Abstract Carbon surfaces incorporating densely packed spikes with nanometer sharpness have shown exceptional electrocatalytic properties attributed to the enhanced electric field from the topography of the spikes. In this article, the composition of nanospike surfaces is identified by x-ray photoelectron spectroscopy (XPS) and their absolute work function determined using ultraviolet photoemission spectroscopy (UPS).

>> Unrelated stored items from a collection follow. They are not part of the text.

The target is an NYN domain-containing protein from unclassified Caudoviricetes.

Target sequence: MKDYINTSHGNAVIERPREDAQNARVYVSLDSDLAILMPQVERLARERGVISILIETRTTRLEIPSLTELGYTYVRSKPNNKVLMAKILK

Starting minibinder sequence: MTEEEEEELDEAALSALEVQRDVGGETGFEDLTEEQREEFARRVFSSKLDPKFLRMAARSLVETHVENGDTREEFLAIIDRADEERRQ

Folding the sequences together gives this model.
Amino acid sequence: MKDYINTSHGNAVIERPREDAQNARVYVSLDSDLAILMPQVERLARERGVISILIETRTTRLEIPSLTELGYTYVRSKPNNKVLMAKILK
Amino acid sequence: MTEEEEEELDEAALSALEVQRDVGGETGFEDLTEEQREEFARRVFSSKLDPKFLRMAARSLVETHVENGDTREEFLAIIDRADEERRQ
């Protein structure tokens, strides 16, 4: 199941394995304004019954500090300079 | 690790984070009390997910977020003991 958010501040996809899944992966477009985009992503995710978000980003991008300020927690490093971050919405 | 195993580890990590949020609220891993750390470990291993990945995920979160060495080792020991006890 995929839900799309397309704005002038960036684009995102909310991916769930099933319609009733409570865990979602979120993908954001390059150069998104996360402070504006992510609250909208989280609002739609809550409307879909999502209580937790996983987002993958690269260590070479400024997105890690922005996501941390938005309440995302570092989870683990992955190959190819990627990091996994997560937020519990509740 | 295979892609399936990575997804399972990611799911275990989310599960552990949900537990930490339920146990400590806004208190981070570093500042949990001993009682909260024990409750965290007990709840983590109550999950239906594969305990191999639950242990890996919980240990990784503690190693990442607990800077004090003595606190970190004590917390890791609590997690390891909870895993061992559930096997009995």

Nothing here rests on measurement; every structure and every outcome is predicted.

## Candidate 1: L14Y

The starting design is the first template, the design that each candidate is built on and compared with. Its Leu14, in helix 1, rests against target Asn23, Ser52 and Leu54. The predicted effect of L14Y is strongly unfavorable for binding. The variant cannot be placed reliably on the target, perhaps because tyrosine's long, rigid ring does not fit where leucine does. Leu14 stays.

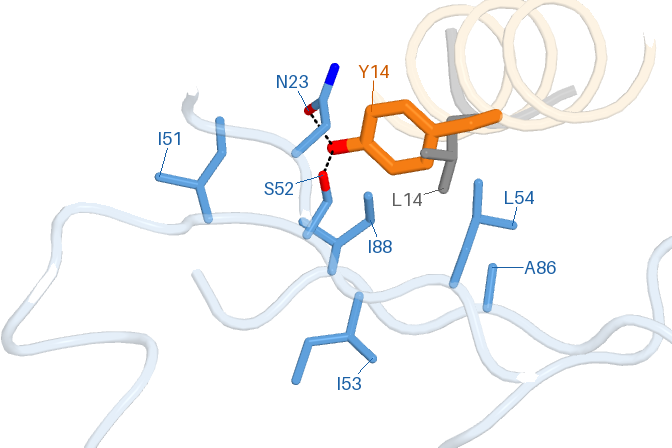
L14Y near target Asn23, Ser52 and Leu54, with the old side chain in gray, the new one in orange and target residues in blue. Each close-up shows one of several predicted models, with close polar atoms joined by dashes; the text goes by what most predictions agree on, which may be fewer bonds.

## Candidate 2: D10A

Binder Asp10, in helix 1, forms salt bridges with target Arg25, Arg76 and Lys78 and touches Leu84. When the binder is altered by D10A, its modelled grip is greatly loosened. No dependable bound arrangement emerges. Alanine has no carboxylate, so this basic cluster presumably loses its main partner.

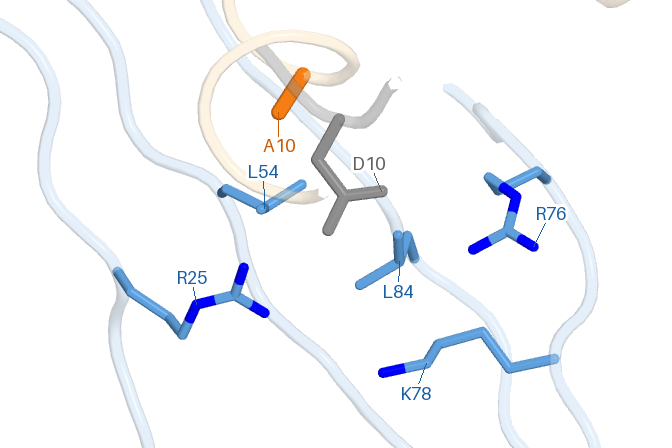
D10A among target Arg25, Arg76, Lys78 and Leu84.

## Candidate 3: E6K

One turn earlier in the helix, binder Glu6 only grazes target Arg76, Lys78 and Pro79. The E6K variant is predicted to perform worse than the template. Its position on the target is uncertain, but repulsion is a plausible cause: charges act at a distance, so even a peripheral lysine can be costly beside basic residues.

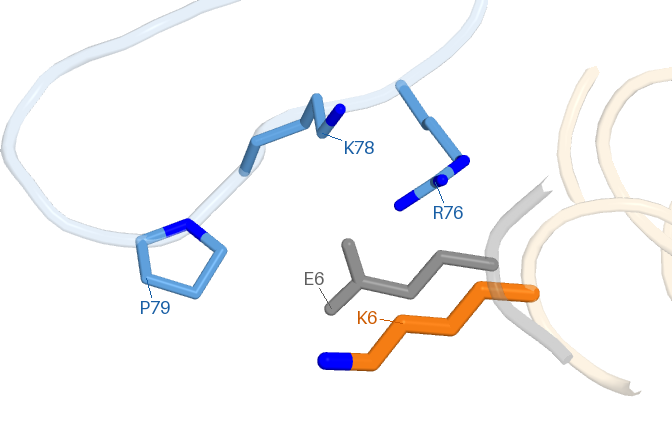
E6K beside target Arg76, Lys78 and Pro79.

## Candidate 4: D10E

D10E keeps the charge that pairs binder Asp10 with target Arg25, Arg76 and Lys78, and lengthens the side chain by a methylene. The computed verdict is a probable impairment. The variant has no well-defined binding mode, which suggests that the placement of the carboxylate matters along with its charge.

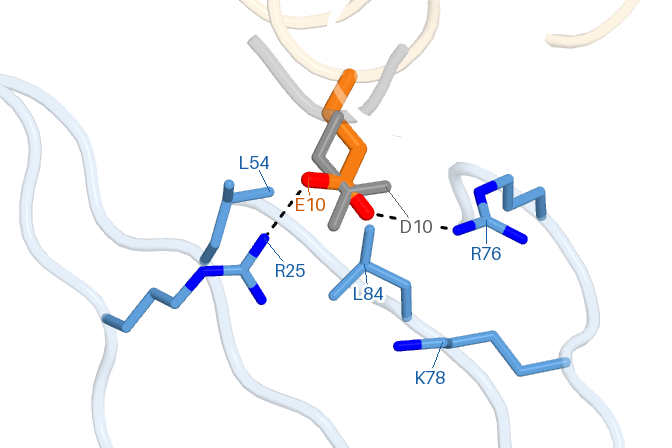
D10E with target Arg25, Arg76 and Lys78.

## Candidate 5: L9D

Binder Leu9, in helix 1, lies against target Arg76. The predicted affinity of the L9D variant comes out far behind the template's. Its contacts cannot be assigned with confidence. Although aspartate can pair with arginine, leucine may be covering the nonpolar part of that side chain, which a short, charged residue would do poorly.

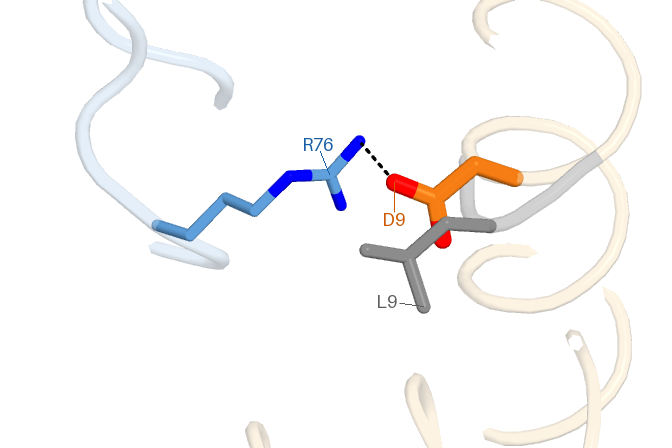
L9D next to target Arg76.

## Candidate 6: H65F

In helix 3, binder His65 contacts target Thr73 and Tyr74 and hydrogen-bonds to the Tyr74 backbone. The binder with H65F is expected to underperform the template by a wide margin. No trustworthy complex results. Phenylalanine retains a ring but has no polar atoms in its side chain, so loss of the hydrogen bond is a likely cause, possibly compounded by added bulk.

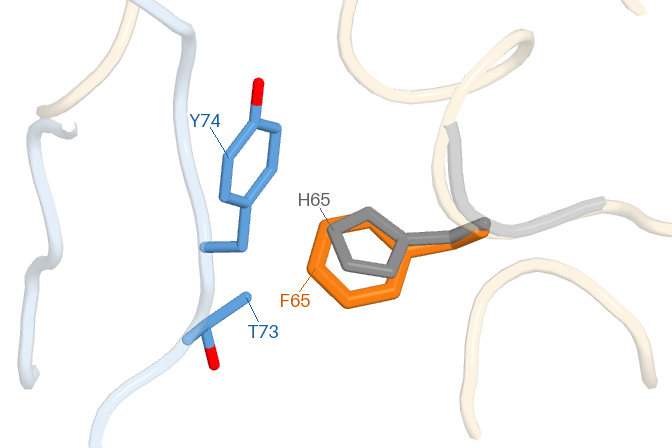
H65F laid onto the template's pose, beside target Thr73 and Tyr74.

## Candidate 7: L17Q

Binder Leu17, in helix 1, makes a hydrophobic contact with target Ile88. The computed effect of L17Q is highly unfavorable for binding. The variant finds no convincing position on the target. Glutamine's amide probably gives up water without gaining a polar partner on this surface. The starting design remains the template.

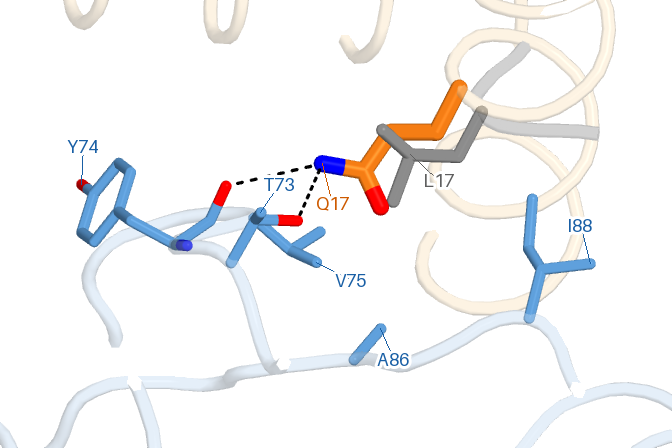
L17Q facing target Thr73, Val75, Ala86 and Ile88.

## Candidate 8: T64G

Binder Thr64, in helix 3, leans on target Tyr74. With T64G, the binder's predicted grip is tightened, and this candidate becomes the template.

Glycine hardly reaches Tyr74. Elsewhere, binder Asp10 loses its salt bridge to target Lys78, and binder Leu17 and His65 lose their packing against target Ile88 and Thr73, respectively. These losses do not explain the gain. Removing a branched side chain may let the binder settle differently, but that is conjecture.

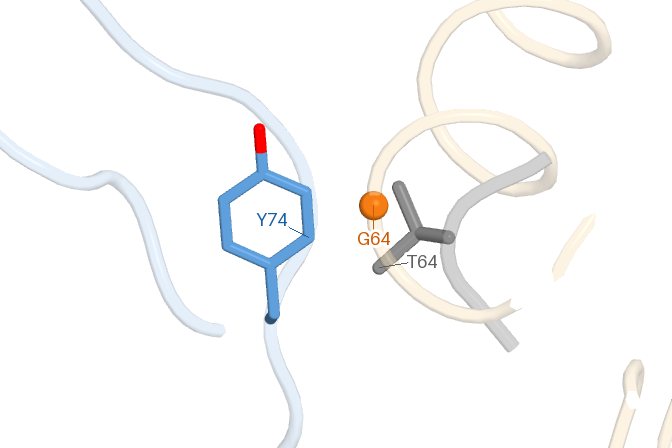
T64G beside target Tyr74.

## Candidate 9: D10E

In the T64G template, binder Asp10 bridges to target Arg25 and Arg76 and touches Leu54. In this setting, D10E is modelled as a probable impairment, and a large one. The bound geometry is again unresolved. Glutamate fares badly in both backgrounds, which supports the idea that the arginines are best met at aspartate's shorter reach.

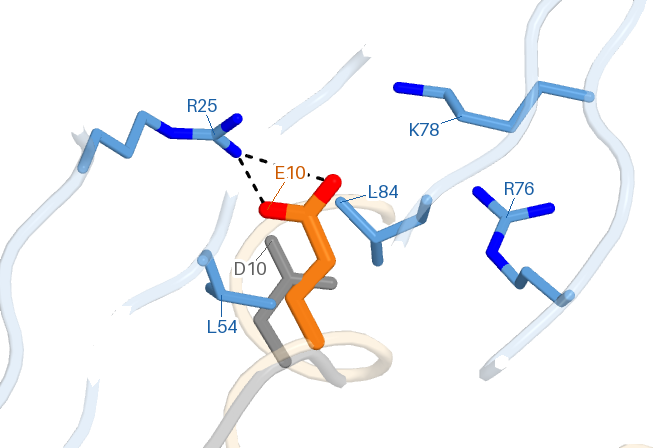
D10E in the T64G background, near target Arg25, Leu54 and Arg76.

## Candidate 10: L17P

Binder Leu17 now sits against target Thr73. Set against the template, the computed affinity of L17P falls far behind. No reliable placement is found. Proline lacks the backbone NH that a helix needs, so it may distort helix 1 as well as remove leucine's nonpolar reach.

Low temperature annealing of as-grown samples above 275 °C is required to produce a clean surface which has a 4.13 eV work function, a half volt lower than that of flat graphite. Treatments that contaminate the spiked surface, including exposure to air, oxidation at elevated temperature, or immersion in water or hydrocarbons, all increase the work function. Processing that blunts the spikes, including exposure to an oxygen plasma, argon sputtering, or high temperature annealing (800 °C) result in a work function close to that of flat graphite. An unusual double onset in the UPS secondary electron intensity is observed on as-grown nanospike samples and is reproduced by absorbing hydrocarbons on the surface. This double onset appears to be unique to carbon substrates and may originate in inelastic scattering of photoelectrons.

中文翻译：

---

清洁和改性碳纳米钉的功函数测量

摘要 碳表面包含具有纳米锐度的密集堆积的尖峰，由于尖峰形貌增强的电场，显示出卓越的电催化性能。在本文中，纳米尖峰表面的组成通过 X 射线光电子能谱 (XPS) 确定，并使用紫外光电子能谱 (UPS) 确定其绝对功函数。需要在 275 °C 以上对生长样品进行低温退火，以产生具有 4.13 eV 功函数的清洁表面，比扁平石墨低半伏。污染尖刺表面的处理，包括暴露在空气中、高温氧化或浸入水或碳氢化合物中，都会增加功函数。钝化尖峰的处理，包括暴露于氧等离子体，氩气溅射或高温退火 (800 °C) 导致功函数接近扁平石墨的功函数。在生长的纳米尖峰样品上观察到 UPS 二次电子强度的不寻常的双重起始，并通过在表面吸收碳氢化合物而重现。这种双重起始似乎是碳基材所独有的，可能源于光电子的非弹性散射。